**What you are asked to do:**
The answer is every line of the records that holds the word "best", copied in full.

[Stored records]
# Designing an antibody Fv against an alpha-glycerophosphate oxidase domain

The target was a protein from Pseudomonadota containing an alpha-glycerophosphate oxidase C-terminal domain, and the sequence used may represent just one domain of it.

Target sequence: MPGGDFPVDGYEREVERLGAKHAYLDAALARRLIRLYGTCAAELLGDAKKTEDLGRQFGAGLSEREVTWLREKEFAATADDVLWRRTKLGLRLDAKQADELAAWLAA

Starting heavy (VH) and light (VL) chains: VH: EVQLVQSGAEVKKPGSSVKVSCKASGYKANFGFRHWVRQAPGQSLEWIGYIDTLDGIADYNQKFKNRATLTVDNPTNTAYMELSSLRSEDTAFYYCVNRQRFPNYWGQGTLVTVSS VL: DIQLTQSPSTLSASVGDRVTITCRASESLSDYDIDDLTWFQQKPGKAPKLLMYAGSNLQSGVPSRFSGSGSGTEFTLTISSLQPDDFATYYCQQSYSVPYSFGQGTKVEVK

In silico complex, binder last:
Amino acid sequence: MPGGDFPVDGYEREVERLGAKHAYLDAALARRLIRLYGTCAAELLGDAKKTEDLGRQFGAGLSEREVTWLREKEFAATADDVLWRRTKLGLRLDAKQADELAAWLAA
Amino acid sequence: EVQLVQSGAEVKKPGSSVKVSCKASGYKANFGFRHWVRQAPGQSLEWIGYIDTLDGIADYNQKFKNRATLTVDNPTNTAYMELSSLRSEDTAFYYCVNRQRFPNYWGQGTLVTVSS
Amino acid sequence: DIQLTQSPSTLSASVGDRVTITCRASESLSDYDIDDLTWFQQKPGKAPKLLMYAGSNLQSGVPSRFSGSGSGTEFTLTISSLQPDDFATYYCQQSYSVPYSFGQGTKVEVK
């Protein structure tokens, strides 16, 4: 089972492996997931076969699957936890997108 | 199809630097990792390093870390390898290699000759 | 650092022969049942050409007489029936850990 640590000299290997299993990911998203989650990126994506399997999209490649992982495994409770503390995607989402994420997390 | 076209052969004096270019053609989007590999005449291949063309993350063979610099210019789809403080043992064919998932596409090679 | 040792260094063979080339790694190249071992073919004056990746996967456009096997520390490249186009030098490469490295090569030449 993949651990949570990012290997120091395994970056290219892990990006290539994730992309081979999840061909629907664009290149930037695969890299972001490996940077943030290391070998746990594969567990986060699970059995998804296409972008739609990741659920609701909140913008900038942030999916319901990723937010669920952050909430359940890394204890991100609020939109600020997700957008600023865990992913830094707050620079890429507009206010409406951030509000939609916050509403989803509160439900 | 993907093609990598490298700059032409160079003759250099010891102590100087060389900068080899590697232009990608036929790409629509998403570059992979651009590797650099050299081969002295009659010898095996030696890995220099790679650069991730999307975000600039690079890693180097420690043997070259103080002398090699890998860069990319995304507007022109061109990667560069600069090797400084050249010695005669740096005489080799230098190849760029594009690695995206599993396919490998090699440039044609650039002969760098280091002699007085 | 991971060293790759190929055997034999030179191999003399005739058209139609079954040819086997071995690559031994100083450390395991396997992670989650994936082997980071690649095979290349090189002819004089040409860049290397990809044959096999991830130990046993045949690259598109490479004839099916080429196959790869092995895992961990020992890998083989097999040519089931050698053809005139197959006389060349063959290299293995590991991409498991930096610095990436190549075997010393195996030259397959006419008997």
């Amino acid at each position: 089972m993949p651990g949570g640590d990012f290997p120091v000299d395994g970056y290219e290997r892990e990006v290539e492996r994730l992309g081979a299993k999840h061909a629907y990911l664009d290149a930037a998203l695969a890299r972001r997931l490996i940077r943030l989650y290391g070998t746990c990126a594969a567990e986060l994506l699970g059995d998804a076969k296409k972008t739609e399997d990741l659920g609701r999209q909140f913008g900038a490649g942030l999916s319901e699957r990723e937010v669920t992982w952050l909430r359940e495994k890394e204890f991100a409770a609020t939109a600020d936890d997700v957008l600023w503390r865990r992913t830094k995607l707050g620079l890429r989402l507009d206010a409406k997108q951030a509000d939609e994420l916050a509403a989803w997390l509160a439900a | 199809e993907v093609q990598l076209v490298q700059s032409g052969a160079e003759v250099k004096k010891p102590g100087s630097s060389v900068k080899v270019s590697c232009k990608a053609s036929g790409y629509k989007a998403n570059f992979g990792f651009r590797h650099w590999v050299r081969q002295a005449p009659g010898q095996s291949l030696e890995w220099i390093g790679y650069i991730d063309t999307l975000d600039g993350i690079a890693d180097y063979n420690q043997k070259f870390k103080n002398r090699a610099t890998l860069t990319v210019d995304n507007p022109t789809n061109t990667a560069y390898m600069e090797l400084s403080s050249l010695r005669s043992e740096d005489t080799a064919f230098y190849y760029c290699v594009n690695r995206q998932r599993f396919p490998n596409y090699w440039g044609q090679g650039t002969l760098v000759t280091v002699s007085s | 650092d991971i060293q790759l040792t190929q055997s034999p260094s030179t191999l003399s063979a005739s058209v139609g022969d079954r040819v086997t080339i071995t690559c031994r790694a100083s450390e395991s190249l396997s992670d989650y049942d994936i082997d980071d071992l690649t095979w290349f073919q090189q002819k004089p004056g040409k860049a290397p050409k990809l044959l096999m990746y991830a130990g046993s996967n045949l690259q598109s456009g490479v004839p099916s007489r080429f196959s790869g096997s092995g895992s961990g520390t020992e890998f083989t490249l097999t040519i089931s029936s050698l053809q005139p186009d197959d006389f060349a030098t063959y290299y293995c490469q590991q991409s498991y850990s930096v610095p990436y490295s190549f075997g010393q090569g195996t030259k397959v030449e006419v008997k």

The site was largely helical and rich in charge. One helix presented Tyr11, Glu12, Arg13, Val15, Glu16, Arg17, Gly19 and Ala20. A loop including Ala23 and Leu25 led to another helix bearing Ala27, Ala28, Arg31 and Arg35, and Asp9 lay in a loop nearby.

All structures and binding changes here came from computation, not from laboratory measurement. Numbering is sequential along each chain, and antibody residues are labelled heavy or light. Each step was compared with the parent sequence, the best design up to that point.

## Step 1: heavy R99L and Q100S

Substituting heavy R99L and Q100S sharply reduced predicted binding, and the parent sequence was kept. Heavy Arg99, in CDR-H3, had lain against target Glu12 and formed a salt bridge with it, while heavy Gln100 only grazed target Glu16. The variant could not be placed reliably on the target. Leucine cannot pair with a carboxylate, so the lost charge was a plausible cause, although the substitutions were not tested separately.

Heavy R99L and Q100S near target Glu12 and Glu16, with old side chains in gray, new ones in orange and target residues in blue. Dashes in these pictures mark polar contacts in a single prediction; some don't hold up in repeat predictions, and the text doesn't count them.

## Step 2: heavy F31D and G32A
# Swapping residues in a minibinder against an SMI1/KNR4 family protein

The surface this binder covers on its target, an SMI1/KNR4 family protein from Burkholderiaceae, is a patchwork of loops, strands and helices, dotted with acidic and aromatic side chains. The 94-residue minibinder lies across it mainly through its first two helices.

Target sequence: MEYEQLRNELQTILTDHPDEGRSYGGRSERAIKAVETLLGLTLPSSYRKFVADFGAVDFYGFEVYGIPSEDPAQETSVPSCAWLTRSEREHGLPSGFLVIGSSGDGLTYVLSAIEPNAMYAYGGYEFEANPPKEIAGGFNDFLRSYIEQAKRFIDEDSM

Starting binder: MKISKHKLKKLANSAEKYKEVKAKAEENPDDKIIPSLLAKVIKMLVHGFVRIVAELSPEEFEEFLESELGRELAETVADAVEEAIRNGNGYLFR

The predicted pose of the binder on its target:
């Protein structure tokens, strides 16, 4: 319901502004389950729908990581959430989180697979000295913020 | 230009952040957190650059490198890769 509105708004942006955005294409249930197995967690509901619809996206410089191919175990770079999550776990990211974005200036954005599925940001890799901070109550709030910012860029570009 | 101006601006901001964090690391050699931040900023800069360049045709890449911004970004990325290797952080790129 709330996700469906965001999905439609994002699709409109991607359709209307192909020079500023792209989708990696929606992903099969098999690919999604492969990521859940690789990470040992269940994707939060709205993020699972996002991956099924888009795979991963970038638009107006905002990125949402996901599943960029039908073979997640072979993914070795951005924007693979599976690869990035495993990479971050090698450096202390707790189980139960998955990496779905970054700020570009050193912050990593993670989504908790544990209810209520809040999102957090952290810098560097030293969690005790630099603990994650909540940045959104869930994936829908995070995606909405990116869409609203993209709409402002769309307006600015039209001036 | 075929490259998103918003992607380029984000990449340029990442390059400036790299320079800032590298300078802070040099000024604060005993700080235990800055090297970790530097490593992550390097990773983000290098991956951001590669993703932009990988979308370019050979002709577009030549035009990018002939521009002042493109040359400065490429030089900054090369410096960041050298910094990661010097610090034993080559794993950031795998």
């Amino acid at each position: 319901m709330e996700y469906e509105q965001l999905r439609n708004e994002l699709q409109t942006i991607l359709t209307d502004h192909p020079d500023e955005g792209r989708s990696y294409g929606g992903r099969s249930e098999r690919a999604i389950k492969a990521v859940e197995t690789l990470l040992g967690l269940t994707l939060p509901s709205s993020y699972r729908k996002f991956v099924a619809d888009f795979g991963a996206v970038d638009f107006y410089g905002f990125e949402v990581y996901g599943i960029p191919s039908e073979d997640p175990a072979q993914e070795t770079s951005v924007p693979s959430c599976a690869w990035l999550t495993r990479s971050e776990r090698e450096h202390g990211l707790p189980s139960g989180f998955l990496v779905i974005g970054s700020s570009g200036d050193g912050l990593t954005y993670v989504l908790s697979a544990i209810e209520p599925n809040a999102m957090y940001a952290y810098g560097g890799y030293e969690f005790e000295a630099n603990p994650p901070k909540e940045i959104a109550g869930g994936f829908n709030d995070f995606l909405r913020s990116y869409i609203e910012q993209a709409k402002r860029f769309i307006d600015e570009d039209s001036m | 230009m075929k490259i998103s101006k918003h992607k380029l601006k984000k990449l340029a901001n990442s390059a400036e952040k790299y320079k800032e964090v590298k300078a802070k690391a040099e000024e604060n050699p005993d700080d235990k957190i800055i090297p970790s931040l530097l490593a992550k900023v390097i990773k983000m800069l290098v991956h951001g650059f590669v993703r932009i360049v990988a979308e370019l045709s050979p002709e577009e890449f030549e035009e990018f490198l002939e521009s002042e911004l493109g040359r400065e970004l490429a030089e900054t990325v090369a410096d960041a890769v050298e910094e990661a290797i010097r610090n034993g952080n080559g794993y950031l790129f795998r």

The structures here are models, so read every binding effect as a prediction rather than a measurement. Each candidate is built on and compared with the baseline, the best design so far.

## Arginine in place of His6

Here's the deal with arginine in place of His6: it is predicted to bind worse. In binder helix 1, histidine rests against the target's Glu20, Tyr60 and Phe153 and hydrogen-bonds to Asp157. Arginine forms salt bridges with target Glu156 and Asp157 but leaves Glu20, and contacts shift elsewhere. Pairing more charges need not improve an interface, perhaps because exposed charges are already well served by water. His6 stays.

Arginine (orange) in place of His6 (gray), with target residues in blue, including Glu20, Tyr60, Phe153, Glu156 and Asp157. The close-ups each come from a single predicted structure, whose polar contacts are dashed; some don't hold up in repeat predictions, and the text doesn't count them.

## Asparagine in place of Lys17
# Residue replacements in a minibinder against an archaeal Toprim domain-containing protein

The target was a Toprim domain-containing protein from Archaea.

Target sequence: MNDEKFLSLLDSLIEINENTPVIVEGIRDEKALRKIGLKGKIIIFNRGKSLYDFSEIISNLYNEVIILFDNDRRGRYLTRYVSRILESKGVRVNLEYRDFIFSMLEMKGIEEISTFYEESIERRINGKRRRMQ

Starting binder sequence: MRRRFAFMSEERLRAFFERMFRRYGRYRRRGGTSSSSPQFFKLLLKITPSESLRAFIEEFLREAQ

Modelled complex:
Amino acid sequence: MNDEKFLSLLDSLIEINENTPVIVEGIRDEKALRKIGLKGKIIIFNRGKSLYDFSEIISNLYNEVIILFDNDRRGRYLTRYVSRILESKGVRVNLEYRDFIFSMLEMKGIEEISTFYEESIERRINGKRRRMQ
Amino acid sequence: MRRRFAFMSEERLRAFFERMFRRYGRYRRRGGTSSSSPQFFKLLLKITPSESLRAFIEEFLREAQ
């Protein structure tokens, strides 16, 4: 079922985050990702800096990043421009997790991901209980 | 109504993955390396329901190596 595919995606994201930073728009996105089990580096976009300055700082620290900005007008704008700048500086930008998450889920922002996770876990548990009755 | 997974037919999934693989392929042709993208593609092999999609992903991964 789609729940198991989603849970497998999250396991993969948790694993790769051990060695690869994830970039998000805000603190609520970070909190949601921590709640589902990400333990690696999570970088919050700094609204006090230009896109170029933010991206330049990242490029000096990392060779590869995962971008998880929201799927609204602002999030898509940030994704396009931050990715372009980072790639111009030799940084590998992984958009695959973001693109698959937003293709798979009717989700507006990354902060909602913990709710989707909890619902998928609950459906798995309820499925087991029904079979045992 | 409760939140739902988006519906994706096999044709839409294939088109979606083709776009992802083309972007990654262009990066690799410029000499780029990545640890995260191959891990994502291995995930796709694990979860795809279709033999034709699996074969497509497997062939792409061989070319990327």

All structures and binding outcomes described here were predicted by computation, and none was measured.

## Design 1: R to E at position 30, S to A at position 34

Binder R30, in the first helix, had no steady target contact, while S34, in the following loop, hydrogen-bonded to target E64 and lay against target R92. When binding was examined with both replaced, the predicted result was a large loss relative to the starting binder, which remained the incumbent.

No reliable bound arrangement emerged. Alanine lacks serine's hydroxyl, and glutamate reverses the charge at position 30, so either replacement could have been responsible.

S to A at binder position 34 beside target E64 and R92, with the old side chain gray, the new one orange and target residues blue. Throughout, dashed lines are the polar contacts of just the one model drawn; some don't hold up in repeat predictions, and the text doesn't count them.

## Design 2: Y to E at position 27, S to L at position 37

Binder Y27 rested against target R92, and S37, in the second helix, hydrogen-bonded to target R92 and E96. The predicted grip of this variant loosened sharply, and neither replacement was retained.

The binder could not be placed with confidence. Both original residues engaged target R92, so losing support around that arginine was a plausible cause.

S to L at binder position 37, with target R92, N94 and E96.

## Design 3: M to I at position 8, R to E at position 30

**Response to this exercise:**
All structures and binding changes here came from computation, not from laboratory measurement. Numbering is sequential along each chain, and antibody residues are labelled heavy or light. Each step was compared with the parent sequence, the best design up to that point.
The structures here are models, so read every binding effect as a prediction rather than a measurement. Each candidate is built on and compared with the baseline, the best design so far.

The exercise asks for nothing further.